Now what? I collected my thoughts. Still feigning confidence I took the girl to the door at the top of the steps and firmly knocked. Eventually a stern nun peered out a barely cracked door. Please, let my whiteness be a benefit!
It worked, my whiteness opened the door and at least this one girl was allowed in. Next morning, we got word that the girl delivered a child to be named after Norm, by emergency cesarean section. Norm or Norma, I never knew.
Checking to see if Grandma Toby’s eyes were glistening like mine, I recalled other medical moments in Haiti. The contrast with Mercy Folsom is beyond words. For example, three days after the 2010 earthquake, Paul and I got into Haiti by donated seats on a teeny plane that landed in the grass with 900 lbs. of donated medical supplies. That day Doctors Without Boarders was trying to treat patients without their medical supplies, which hadn’t arrived with them. We supplied the medicine; they supplied the skill. Doctors did treatments even amputations on the hostel’s kitchen table. An artist later memorialized the moment by painting the tableau on the table top at Matthew 25 House.
In Haiti hospitals won’t admit patients unless they have a doctor’s note and all their medical supplies in hand. Often hospital beds even lack sheets. The contrast with 3-patient per nurse “Progressive Care” is light-years from medical care in Haiti. Once, Madam Bwa, a mid-wife, cried when I gave her a re-cycled pair of scissors to cut umbilical cords, “Oh, I needed scissors so! Sometimes they only have a rusty knife!” she exclaimed.
I am so grateful to have my loved one resting in such a gracious place, where “humankindness” is not just their motto, but has been our experience.
I have to wonder – aren’t we all human? Doesn’t everyone deserve human kindness? Does human kindness too often stop at our shore? Can’t it wash up on Haiti’s shore like I did that night in Labadee?
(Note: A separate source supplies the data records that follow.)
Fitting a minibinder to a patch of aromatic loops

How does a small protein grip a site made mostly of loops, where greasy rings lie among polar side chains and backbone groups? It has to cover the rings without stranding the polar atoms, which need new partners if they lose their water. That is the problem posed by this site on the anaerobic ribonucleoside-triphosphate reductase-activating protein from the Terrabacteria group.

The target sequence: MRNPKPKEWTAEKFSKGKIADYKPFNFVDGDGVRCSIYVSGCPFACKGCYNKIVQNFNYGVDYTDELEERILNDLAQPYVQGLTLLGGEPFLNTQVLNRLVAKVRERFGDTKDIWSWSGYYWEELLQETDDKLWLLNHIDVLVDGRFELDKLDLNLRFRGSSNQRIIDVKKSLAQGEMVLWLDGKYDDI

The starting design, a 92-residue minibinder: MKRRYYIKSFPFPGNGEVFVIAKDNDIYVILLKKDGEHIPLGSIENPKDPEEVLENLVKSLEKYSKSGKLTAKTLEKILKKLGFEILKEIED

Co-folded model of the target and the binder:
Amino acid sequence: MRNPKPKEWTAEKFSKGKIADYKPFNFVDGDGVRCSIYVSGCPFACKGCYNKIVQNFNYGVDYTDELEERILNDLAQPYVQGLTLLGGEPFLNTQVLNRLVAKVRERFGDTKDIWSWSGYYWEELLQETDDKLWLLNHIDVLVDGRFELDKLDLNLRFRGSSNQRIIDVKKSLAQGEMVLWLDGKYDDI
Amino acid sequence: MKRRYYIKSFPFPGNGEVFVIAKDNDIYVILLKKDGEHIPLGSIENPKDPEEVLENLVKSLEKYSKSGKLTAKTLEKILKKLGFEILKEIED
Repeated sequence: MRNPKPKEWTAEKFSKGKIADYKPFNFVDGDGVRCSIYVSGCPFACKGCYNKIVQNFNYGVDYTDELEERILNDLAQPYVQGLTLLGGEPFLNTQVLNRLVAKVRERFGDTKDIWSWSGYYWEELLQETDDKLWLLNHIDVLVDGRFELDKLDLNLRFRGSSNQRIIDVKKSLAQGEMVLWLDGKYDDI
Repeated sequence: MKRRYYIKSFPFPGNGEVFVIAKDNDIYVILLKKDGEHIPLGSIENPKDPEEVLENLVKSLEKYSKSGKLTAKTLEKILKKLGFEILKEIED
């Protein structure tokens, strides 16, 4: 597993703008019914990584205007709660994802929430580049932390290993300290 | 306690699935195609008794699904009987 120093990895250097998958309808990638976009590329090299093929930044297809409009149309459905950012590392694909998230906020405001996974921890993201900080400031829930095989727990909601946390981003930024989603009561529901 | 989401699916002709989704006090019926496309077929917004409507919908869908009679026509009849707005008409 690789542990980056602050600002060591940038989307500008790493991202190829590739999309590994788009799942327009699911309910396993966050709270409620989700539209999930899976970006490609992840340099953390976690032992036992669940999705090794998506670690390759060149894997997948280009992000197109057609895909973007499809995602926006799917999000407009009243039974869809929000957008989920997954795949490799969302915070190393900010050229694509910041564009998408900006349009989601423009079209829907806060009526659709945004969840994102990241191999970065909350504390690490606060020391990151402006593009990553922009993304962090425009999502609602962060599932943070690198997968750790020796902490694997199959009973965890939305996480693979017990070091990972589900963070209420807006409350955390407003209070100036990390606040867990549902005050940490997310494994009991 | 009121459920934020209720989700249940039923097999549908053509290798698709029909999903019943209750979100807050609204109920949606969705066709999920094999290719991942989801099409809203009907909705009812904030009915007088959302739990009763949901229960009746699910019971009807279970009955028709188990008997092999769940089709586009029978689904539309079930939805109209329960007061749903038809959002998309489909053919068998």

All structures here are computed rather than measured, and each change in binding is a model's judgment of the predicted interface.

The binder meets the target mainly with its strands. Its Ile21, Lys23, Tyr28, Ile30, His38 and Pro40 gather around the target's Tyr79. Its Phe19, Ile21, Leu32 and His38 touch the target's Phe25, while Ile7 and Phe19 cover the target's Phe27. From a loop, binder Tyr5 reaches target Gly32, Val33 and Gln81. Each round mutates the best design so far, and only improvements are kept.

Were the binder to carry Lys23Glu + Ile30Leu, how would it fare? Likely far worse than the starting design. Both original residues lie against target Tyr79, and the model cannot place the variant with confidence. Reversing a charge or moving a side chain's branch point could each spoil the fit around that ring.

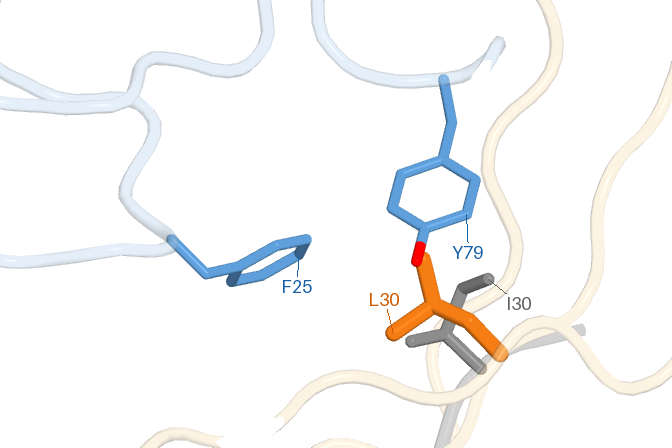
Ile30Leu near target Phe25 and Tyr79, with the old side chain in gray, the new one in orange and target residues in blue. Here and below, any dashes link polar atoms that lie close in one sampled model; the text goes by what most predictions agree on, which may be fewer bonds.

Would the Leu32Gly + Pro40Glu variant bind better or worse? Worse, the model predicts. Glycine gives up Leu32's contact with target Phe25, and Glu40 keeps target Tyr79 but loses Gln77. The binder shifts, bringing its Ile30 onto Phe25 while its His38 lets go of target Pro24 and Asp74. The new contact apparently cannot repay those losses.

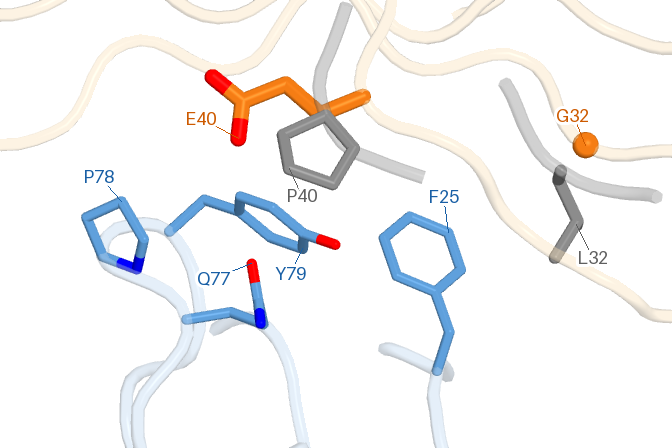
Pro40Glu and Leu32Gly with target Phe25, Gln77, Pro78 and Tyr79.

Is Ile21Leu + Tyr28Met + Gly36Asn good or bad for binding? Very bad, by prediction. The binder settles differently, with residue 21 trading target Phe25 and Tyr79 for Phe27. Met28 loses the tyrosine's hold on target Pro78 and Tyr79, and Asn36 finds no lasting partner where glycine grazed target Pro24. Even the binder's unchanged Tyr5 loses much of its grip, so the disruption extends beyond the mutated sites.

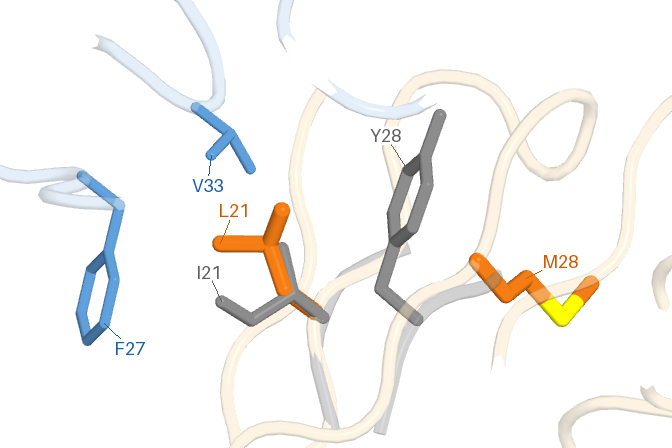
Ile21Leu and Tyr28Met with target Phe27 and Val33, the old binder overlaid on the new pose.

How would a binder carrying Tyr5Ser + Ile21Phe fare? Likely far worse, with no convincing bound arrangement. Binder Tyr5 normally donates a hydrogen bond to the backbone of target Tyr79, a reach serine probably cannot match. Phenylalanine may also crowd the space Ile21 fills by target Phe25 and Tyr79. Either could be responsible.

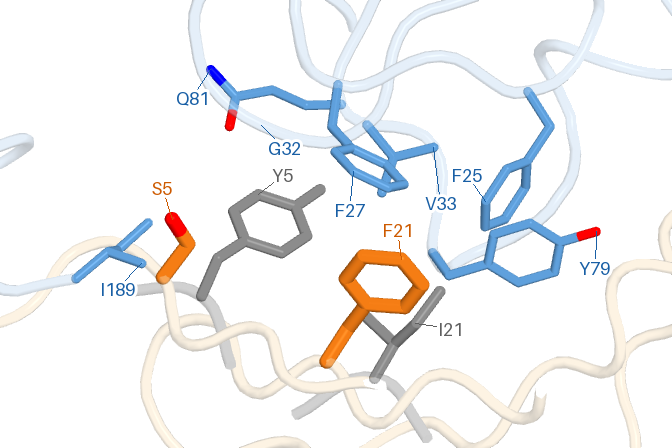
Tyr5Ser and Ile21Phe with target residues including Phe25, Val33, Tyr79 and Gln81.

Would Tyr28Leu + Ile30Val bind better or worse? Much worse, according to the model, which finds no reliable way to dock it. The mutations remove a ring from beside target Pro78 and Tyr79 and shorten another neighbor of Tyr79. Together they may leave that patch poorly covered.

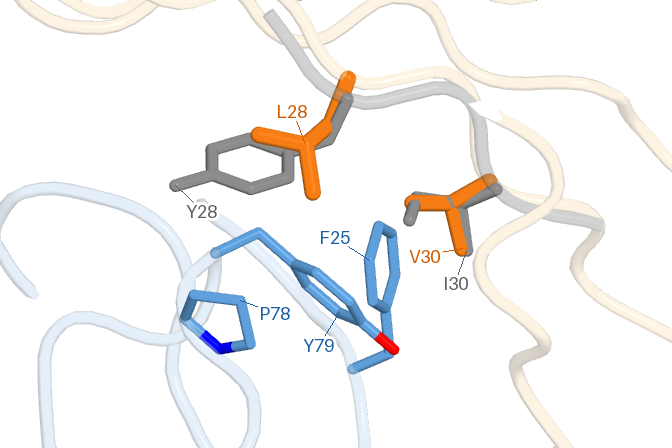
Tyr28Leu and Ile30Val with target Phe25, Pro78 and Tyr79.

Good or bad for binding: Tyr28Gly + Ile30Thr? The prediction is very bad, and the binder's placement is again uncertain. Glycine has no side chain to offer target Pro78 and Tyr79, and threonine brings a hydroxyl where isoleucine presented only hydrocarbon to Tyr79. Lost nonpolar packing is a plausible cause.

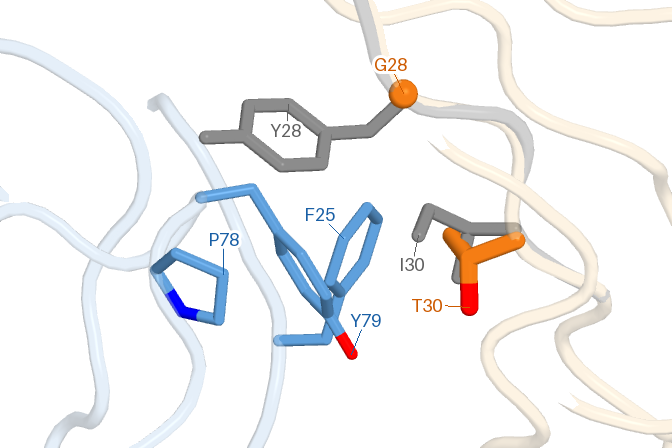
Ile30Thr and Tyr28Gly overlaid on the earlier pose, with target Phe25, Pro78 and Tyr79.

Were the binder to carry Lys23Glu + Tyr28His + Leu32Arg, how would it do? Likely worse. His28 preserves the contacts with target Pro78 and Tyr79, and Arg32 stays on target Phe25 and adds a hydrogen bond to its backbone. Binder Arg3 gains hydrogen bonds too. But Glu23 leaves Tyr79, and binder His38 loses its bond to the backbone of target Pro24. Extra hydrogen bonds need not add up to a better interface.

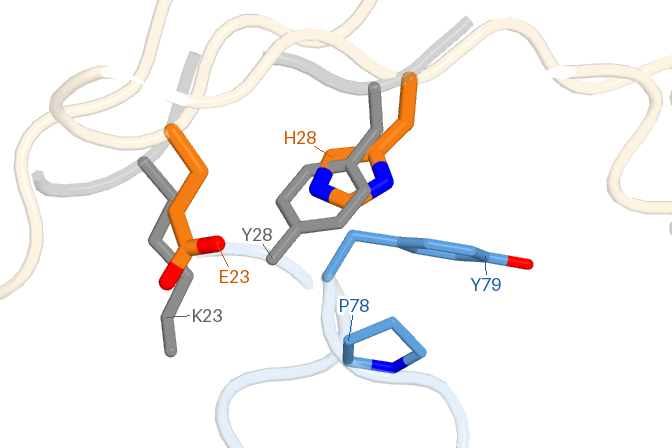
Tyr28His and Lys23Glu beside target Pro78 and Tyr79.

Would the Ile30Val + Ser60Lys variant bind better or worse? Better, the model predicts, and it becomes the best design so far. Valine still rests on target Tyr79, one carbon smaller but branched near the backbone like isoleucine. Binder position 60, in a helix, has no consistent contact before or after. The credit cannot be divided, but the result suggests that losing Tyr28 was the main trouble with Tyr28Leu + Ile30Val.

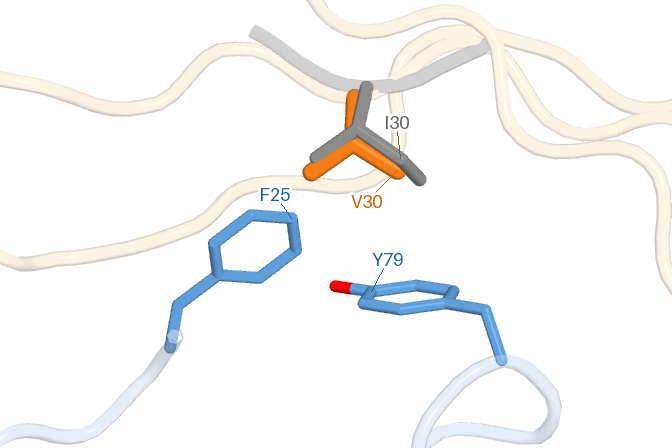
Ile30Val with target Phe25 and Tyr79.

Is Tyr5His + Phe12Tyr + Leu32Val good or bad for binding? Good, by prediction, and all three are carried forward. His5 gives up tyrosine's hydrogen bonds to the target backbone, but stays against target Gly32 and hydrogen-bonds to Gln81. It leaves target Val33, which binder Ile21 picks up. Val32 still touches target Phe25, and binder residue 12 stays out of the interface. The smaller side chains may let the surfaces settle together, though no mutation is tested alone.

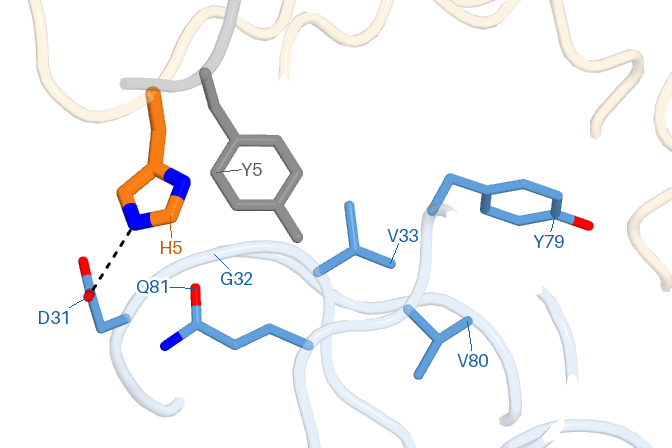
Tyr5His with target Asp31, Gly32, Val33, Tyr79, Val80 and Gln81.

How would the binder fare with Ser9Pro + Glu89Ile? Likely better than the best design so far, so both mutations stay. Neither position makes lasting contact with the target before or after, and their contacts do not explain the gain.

Each one of my 30 plus service trips to Haiti has been dependent on your kindness, your generosity and your support. You are a member of Children’s Hope Team whether you physically help carry duffle bags, help run medical clinics or drop a check in the mail. No one person is more important than you. Without your support our students would have no sports, school or medical supplies to carry in. Tipa tipa, step by step, we carry the load.